Pictures are not part of the copy; reproduce the remaining data exactly.

BEGIN Data supplied

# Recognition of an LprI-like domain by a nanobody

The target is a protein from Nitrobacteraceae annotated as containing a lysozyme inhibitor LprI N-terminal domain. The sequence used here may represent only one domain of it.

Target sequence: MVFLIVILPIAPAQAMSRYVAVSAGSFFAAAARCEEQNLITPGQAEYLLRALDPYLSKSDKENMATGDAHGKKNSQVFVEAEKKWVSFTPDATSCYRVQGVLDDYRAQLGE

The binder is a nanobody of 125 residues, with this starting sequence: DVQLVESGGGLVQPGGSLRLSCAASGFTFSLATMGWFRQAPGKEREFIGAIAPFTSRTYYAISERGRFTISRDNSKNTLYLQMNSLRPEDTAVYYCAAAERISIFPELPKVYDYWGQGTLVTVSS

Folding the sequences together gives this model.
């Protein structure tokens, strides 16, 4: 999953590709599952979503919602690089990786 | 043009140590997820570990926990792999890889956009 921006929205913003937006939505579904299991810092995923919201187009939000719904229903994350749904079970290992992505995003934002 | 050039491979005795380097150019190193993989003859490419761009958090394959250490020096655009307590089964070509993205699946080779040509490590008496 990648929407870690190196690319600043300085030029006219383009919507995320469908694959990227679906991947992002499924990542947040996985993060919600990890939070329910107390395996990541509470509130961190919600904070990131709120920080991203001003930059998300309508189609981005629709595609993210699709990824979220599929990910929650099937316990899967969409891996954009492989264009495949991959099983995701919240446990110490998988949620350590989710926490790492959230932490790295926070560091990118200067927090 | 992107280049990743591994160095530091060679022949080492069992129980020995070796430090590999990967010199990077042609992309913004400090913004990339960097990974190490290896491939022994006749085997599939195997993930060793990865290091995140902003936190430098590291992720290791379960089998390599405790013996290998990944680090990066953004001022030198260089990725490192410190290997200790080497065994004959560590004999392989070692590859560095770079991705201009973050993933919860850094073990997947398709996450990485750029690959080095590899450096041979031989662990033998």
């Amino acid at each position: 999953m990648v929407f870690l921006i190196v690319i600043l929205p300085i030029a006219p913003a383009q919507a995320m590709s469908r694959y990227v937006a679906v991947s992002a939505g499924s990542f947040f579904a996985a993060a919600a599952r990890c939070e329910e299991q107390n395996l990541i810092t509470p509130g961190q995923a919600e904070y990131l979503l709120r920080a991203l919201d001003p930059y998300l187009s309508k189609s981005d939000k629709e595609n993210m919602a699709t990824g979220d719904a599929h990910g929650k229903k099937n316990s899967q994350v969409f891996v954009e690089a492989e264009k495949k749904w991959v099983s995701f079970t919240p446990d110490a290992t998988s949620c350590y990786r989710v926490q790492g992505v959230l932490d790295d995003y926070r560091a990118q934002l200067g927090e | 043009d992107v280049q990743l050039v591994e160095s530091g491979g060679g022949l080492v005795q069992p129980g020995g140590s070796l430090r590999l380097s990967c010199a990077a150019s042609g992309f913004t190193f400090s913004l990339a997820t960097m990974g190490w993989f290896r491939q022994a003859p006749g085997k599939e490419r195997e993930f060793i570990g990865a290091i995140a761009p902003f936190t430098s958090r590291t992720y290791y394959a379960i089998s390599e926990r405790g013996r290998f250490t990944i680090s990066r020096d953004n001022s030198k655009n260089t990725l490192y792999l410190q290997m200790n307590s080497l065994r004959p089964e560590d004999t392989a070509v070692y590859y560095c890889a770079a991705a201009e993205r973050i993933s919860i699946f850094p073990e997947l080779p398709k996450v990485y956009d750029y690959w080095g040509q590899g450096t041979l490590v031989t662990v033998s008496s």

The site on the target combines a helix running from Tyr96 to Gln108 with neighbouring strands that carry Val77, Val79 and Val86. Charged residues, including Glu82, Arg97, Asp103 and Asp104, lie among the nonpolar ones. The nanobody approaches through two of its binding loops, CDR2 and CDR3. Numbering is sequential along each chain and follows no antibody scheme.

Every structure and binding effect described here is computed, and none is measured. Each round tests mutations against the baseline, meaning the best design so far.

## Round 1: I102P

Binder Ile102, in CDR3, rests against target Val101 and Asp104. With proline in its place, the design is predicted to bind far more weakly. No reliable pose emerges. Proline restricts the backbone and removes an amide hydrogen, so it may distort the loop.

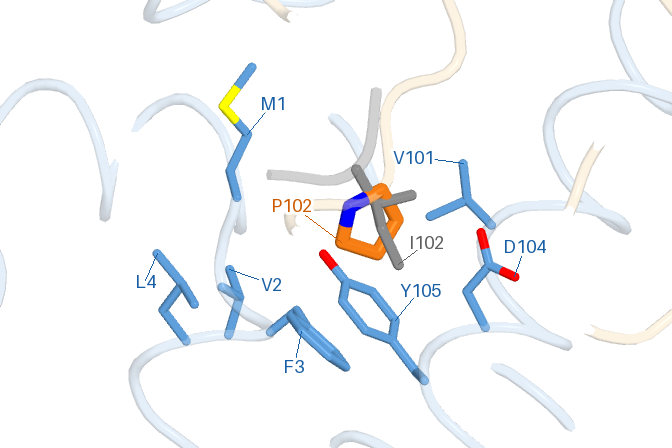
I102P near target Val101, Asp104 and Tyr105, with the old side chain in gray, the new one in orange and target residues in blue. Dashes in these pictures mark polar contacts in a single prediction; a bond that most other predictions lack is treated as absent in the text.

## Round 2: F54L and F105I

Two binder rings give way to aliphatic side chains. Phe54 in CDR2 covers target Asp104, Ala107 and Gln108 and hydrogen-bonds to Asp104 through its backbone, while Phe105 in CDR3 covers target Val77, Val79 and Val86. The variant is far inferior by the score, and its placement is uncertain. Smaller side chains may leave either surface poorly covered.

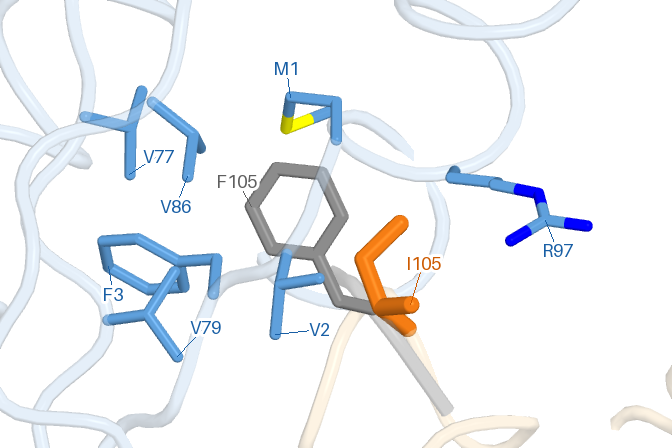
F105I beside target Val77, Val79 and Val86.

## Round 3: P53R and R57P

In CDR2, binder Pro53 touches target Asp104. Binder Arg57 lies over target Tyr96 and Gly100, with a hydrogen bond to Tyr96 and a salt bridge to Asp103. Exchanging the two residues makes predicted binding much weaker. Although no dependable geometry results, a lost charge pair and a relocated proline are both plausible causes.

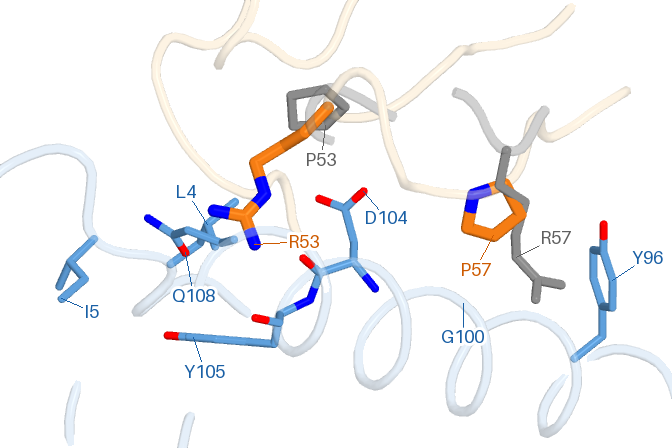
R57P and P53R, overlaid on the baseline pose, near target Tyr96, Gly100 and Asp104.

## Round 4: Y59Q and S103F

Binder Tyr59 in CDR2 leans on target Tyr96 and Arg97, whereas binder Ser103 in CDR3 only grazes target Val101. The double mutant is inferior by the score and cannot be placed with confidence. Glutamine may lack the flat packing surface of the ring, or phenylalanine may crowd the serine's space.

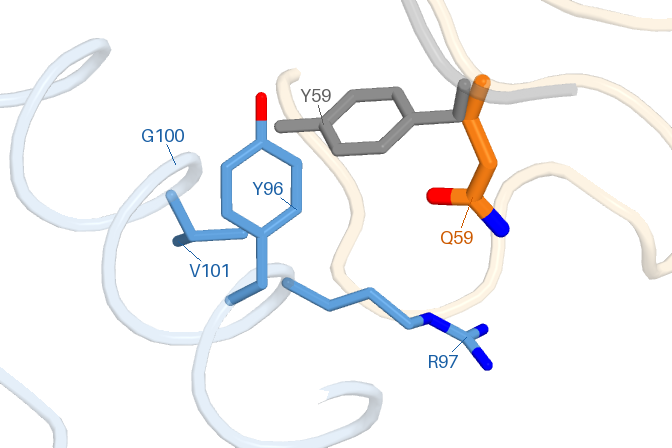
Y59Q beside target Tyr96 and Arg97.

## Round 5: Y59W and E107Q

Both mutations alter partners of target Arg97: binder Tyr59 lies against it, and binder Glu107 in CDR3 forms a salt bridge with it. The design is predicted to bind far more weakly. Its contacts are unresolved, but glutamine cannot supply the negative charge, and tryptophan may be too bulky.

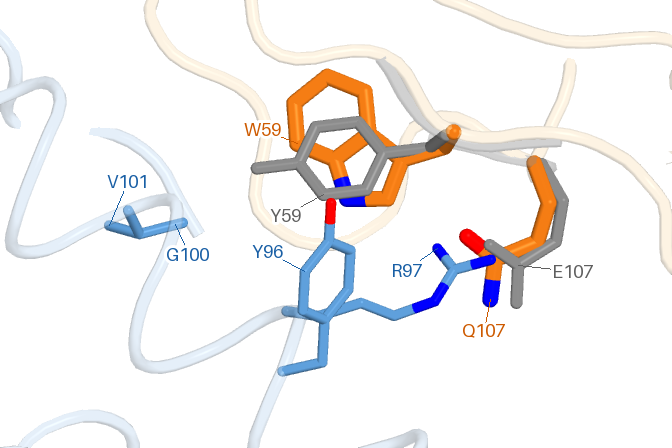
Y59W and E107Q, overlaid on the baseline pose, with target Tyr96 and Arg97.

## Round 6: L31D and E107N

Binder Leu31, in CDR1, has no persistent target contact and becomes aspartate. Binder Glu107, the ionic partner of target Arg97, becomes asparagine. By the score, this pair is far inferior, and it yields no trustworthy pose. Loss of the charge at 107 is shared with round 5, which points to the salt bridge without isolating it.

END Data supplied

■ Solution ■
# Recognition of an LprI-like domain by a nanobody

The target is a protein from Nitrobacteraceae annotated as containing a lysozyme inhibitor LprI N-terminal domain. The sequence used here may represent only one domain of it.

Target sequence: MVFLIVILPIAPAQAMSRYVAVSAGSFFAAAARCEEQNLITPGQAEYLLRALDPYLSKSDKENMATGDAHGKKNSQVFVEAEKKWVSFTPDATSCYRVQGVLDDYRAQLGE

The binder is a nanobody of 125 residues, with this starting sequence: DVQLVESGGGLVQPGGSLRLSCAASGFTFSLATMGWFRQAPGKEREFIGAIAPFTSRTYYAISERGRFTISRDNSKNTLYLQMNSLRPEDTAVYYCAAAERISIFPELPKVYDYWGQGTLVTVSS

Folding the sequences together gives this model.
């Protein structure tokens, strides 16, 4: 999953590709599952979503919602690089990786 | 043009140590997820570990926990792999890889956009 921006929205913003937006939505579904299991810092995923919201187009939000719904229903994350749904079970290992992505995003934002 | 050039491979005795380097150019190193993989003859490419761009958090394959250490020096655009307590089964070509993205699946080779040509490590008496 990648929407870690190196690319600043300085030029006219383009919507995320469908694959990227679906991947992002499924990542947040996985993060919600990890939070329910107390395996990541509470509130961190919600904070990131709120920080991203001003930059998300309508189609981005629709595609993210699709990824979220599929990910929650099937316990899967969409891996954009492989264009495949991959099983995701919240446990110490998988949620350590989710926490790492959230932490790295926070560091990118200067927090 | 992107280049990743591994160095530091060679022949080492069992129980020995070796430090590999990967010199990077042609992309913004400090913004990339960097990974190490290896491939022994006749085997599939195997993930060793990865290091995140902003936190430098590291992720290791379960089998390599405790013996290998990944680090990066953004001022030198260089990725490192410190290997200790080497065994004959560590004999392989070692590859560095770079991705201009973050993933919860850094073990997947398709996450990485750029690959080095590899450096041979031989662990033998």
């Amino acid at each position: 999953m990648v929407f870690l921006i190196v690319i600043l929205p300085i030029a006219p913003a383009q919507a995320m590709s469908r694959y990227v937006a679906v991947s992002a939505g499924s990542f947040f579904a996985a993060a919600a599952r990890c939070e329910e299991q107390n395996l990541i810092t509470p509130g961190q995923a919600e904070y990131l979503l709120r920080a991203l919201d001003p930059y998300l187009s309508k189609s981005d939000k629709e595609n993210m919602a699709t990824g979220d719904a599929h990910g929650k229903k099937n316990s899967q994350v969409f891996v954009e690089a492989e264009k495949k749904w991959v099983s995701f079970t919240p446990d110490a290992t998988s949620c350590y990786r989710v926490q790492g992505v959230l932490d790295d995003y926070r560091a990118q934002l200067g927090e | 043009d992107v280049q990743l050039v591994e160095s530091g491979g060679g022949l080492v005795q069992p129980g020995g140590s070796l430090r590999l380097s990967c010199a990077a150019s042609g992309f913004t190193f400090s913004l990339a997820t960097m990974g190490w993989f290896r491939q022994a003859p006749g085997k599939e490419r195997e993930f060793i570990g990865a290091i995140a761009p902003f936190t430098s958090r590291t992720y290791y394959a379960i089998s390599e926990r405790g013996r290998f250490t990944i680090s990066r020096d953004n001022s030198k655009n260089t990725l490192y792999l410190q290997m200790n307590s080497l065994r004959p089964e560590d004999t392989a070509v070692y590859y560095c890889a770079a991705a201009e993205r973050i993933s919860i699946f850094p073990e997947l080779p398709k996450v990485y956009d750029y690959w080095g040509q590899g450096t041979l490590v031989t662990v033998s008496s």

The site on the target combines a helix running from Tyr96 to Gln108 with neighbouring strands that carry Val77, Val79 and Val86. Charged residues, including Glu82, Arg97, Asp103 and Asp104, lie among the nonpolar ones. The nanobody approaches through two of its binding loops, CDR2 and CDR3. Numbering is sequential along each chain and follows no antibody scheme.

Every structure and binding effect described here is computed, and none is measured. Each round tests mutations against the baseline, meaning the best design so far.

## Round 1: I102P

Binder Ile102, in CDR3, rests against target Val101 and Asp104. With proline in its place, the design is predicted to bind far more weakly. No reliable pose emerges. Proline restricts the backbone and removes an amide hydrogen, so it may distort the loop.

I102P near target Val101, Asp104 and Tyr105, with the old side chain in gray, the new one in orange and target residues in blue. Dashes in these pictures mark polar contacts in a single prediction; a bond that most other predictions lack is treated as absent in the text.

## Round 2: F54L and F105I

Two binder rings give way to aliphatic side chains. Phe54 in CDR2 covers target Asp104, Ala107 and Gln108 and hydrogen-bonds to Asp104 through its backbone, while Phe105 in CDR3 covers target Val77, Val79 and Val86. The variant is far inferior by the score, and its placement is uncertain. Smaller side chains may leave either surface poorly covered.

F105I beside target Val77, Val79 and Val86.

## Round 3: P53R and R57P

In CDR2, binder Pro53 touches target Asp104. Binder Arg57 lies over target Tyr96 and Gly100, with a hydrogen bond to Tyr96 and a salt bridge to Asp103. Exchanging the two residues makes predicted binding much weaker. Although no dependable geometry results, a lost charge pair and a relocated proline are both plausible causes.

R57P and P53R, overlaid on the baseline pose, near target Tyr96, Gly100 and Asp104.

## Round 4: Y59Q and S103F

Binder Tyr59 in CDR2 leans on target Tyr96 and Arg97, whereas binder Ser103 in CDR3 only grazes target Val101. The double mutant is inferior by the score and cannot be placed with confidence. Glutamine may lack the flat packing surface of the ring, or phenylalanine may crowd the serine's space.

Y59Q beside target Tyr96 and Arg97.

## Round 5: Y59W and E107Q

Both mutations alter partners of target Arg97: binder Tyr59 lies against it, and binder Glu107 in CDR3 forms a salt bridge with it. The design is predicted to bind far more weakly. Its contacts are unresolved, but glutamine cannot supply the negative charge, and tryptophan may be too bulky.

Y59W and E107Q, overlaid on the baseline pose, with target Tyr96 and Arg97.

## Round 6: L31D and E107N

Binder Leu31, in CDR1, has no persistent target contact and becomes aspartate. Binder Glu107, the ionic partner of target Arg97, becomes asparagine. By the score, this pair is far inferior, and it yields no trustworthy pose. Loss of the charge at 107 is shared with round 5, which points to the salt bridge without isolating it.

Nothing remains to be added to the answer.